» EXTRACTED ENTRIES:
========
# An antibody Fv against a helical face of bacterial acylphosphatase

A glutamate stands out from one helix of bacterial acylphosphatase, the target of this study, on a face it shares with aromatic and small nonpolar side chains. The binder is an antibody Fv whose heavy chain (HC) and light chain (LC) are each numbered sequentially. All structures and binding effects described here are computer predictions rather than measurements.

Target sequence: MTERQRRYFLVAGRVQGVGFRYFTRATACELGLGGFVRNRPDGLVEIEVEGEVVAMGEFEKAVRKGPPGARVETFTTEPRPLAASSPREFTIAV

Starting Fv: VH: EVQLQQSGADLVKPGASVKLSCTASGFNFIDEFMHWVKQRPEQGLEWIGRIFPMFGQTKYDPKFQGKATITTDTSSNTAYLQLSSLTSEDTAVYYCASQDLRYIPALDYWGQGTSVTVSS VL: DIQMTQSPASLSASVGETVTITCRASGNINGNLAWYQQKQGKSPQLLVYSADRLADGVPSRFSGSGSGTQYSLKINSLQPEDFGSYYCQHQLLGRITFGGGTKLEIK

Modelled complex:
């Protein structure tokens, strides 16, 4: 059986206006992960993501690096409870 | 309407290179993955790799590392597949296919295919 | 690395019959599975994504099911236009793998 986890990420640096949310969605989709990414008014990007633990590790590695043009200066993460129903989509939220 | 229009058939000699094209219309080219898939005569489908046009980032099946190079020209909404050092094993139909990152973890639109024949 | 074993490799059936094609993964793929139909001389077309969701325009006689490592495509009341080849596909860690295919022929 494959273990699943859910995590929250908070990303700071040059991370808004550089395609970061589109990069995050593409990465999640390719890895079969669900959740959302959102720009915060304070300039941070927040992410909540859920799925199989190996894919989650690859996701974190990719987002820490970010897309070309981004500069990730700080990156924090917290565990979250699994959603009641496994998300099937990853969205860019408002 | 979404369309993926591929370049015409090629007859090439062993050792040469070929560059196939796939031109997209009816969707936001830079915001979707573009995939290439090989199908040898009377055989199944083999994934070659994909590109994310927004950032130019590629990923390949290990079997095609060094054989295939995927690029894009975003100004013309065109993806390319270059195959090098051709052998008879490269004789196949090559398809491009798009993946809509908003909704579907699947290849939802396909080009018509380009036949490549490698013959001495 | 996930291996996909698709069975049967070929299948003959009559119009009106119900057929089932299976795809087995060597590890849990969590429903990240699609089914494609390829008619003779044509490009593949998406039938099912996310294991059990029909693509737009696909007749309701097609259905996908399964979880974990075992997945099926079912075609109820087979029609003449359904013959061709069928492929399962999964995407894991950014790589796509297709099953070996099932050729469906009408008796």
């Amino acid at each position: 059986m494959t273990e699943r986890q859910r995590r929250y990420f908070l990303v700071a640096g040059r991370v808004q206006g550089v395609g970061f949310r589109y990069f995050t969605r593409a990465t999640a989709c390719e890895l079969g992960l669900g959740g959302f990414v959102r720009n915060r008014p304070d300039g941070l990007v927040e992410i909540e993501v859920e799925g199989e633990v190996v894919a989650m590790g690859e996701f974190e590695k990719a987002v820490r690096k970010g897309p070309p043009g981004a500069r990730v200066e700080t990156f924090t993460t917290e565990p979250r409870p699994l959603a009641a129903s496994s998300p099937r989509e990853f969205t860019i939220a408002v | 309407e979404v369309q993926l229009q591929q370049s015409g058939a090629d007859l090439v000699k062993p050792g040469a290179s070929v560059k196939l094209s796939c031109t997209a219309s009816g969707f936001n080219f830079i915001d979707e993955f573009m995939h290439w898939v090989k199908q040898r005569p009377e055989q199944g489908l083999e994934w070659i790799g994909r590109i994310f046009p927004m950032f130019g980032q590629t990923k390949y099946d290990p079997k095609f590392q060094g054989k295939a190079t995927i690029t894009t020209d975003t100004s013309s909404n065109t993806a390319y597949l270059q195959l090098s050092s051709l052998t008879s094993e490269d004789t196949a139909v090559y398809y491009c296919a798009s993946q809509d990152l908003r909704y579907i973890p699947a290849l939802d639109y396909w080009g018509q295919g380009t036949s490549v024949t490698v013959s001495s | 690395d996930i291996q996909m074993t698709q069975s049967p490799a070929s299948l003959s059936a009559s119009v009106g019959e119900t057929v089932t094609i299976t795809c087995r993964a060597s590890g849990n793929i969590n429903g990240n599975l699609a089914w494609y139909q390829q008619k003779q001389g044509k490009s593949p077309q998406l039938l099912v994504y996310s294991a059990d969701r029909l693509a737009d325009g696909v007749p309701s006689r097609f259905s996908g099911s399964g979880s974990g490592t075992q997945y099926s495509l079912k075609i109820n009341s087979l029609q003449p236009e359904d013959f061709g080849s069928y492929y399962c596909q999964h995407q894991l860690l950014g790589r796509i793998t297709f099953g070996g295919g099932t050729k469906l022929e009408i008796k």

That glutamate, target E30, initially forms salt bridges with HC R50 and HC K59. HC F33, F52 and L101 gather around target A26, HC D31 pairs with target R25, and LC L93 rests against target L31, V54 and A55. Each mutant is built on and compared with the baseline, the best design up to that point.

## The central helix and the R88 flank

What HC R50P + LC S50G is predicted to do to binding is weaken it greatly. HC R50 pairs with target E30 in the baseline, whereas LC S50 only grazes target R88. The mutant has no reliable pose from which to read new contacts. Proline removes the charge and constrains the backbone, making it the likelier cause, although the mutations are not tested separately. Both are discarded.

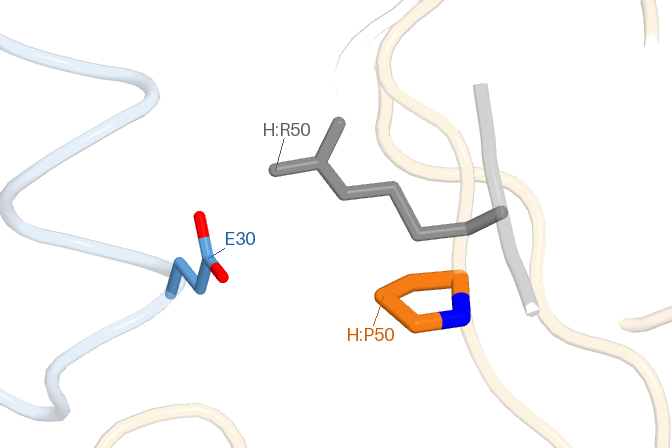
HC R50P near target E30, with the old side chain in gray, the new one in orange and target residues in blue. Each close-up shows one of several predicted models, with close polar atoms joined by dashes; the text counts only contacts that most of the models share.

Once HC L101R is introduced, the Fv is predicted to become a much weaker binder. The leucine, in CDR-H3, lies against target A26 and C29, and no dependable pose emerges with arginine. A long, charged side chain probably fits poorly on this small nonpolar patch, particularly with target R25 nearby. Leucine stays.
========
» TASK ITEM:
Leave every picture out, and transcribe the data above exactly as it reads.

» TASK SOLUTION:
# An antibody Fv against a helical face of bacterial acylphosphatase

A glutamate stands out from one helix of bacterial acylphosphatase, the target of this study, on a face it shares with aromatic and small nonpolar side chains. The binder is an antibody Fv whose heavy chain (HC) and light chain (LC) are each numbered sequentially. All structures and binding effects described here are computer predictions rather than measurements.

Target sequence: MTERQRRYFLVAGRVQGVGFRYFTRATACELGLGGFVRNRPDGLVEIEVEGEVVAMGEFEKAVRKGPPGARVETFTTEPRPLAASSPREFTIAV

Starting Fv: VH: EVQLQQSGADLVKPGASVKLSCTASGFNFIDEFMHWVKQRPEQGLEWIGRIFPMFGQTKYDPKFQGKATITTDTSSNTAYLQLSSLTSEDTAVYYCASQDLRYIPALDYWGQGTSVTVSS VL: DIQMTQSPASLSASVGETVTITCRASGNINGNLAWYQQKQGKSPQLLVYSADRLADGVPSRFSGSGSGTQYSLKINSLQPEDFGSYYCQHQLLGRITFGGGTKLEIK

Modelled complex:
């Protein structure tokens, strides 16, 4: 059986206006992960993501690096409870 | 309407290179993955790799590392597949296919295919 | 690395019959599975994504099911236009793998 986890990420640096949310969605989709990414008014990007633990590790590695043009200066993460129903989509939220 | 229009058939000699094209219309080219898939005569489908046009980032099946190079020209909404050092094993139909990152973890639109024949 | 074993490799059936094609993964793929139909001389077309969701325009006689490592495509009341080849596909860690295919022929 494959273990699943859910995590929250908070990303700071040059991370808004550089395609970061589109990069995050593409990465999640390719890895079969669900959740959302959102720009915060304070300039941070927040992410909540859920799925199989190996894919989650690859996701974190990719987002820490970010897309070309981004500069990730700080990156924090917290565990979250699994959603009641496994998300099937990853969205860019408002 | 979404369309993926591929370049015409090629007859090439062993050792040469070929560059196939796939031109997209009816969707936001830079915001979707573009995939290439090989199908040898009377055989199944083999994934070659994909590109994310927004950032130019590629990923390949290990079997095609060094054989295939995927690029894009975003100004013309065109993806390319270059195959090098051709052998008879490269004789196949090559398809491009798009993946809509908003909704579907699947290849939802396909080009018509380009036949490549490698013959001495 | 996930291996996909698709069975049967070929299948003959009559119009009106119900057929089932299976795809087995060597590890849990969590429903990240699609089914494609390829008619003779044509490009593949998406039938099912996310294991059990029909693509737009696909007749309701097609259905996908399964979880974990075992997945099926079912075609109820087979029609003449359904013959061709069928492929399962999964995407894991950014790589796509297709099953070996099932050729469906009408008796």
């Amino acid at each position: 059986m494959t273990e699943r986890q859910r995590r929250y990420f908070l990303v700071a640096g040059r991370v808004q206006g550089v395609g970061f949310r589109y990069f995050t969605r593409a990465t999640a989709c390719e890895l079969g992960l669900g959740g959302f990414v959102r720009n915060r008014p304070d300039g941070l990007v927040e992410i909540e993501v859920e799925g199989e633990v190996v894919a989650m590790g690859e996701f974190e590695k990719a987002v820490r690096k970010g897309p070309p043009g981004a500069r990730v200066e700080t990156f924090t993460t917290e565990p979250r409870p699994l959603a009641a129903s496994s998300p099937r989509e990853f969205t860019i939220a408002v | 309407e979404v369309q993926l229009q591929q370049s015409g058939a090629d007859l090439v000699k062993p050792g040469a290179s070929v560059k196939l094209s796939c031109t997209a219309s009816g969707f936001n080219f830079i915001d979707e993955f573009m995939h290439w898939v090989k199908q040898r005569p009377e055989q199944g489908l083999e994934w070659i790799g994909r590109i994310f046009p927004m950032f130019g980032q590629t990923k390949y099946d290990p079997k095609f590392q060094g054989k295939a190079t995927i690029t894009t020209d975003t100004s013309s909404n065109t993806a390319y597949l270059q195959l090098s050092s051709l052998t008879s094993e490269d004789t196949a139909v090559y398809y491009c296919a798009s993946q809509d990152l908003r909704y579907i973890p699947a290849l939802d639109y396909w080009g018509q295919g380009t036949s490549v024949t490698v013959s001495s | 690395d996930i291996q996909m074993t698709q069975s049967p490799a070929s299948l003959s059936a009559s119009v009106g019959e119900t057929v089932t094609i299976t795809c087995r993964a060597s590890g849990n793929i969590n429903g990240n599975l699609a089914w494609y139909q390829q008619k003779q001389g044509k490009s593949p077309q998406l039938l099912v994504y996310s294991a059990d969701r029909l693509a737009d325009g696909v007749p309701s006689r097609f259905s996908g099911s399964g979880s974990g490592t075992q997945y099926s495509l079912k075609i109820n009341s087979l029609q003449p236009e359904d013959f061709g080849s069928y492929y399962c596909q999964h995407q894991l860690l950014g790589r796509i793998t297709f099953g070996g295919g099932t050729k469906l022929e009408i008796k």

That glutamate, target E30, initially forms salt bridges with HC R50 and HC K59. HC F33, F52 and L101 gather around target A26, HC D31 pairs with target R25, and LC L93 rests against target L31, V54 and A55. Each mutant is built on and compared with the baseline, the best design up to that point.

## The central helix and the R88 flank

What HC R50P + LC S50G is predicted to do to binding is weaken it greatly. HC R50 pairs with target E30 in the baseline, whereas LC S50 only grazes target R88. The mutant has no reliable pose from which to read new contacts. Proline removes the charge and constrains the backbone, making it the likelier cause, although the mutations are not tested separately. Both are discarded.

HC R50P near target E30, with the old side chain in gray, the new one in orange and target residues in blue. Each close-up shows one of several predicted models, with close polar atoms joined by dashes; the text counts only contacts that most of the models share.

Once HC L101R is introduced, the Fv is predicted to become a much weaker binder. The leucine, in CDR-H3, lies against target A26 and C29, and no dependable pose emerges with arginine. A long, charged side chain probably fits poorly on this small nonpolar patch, particularly with target R25 nearby. Leucine stays.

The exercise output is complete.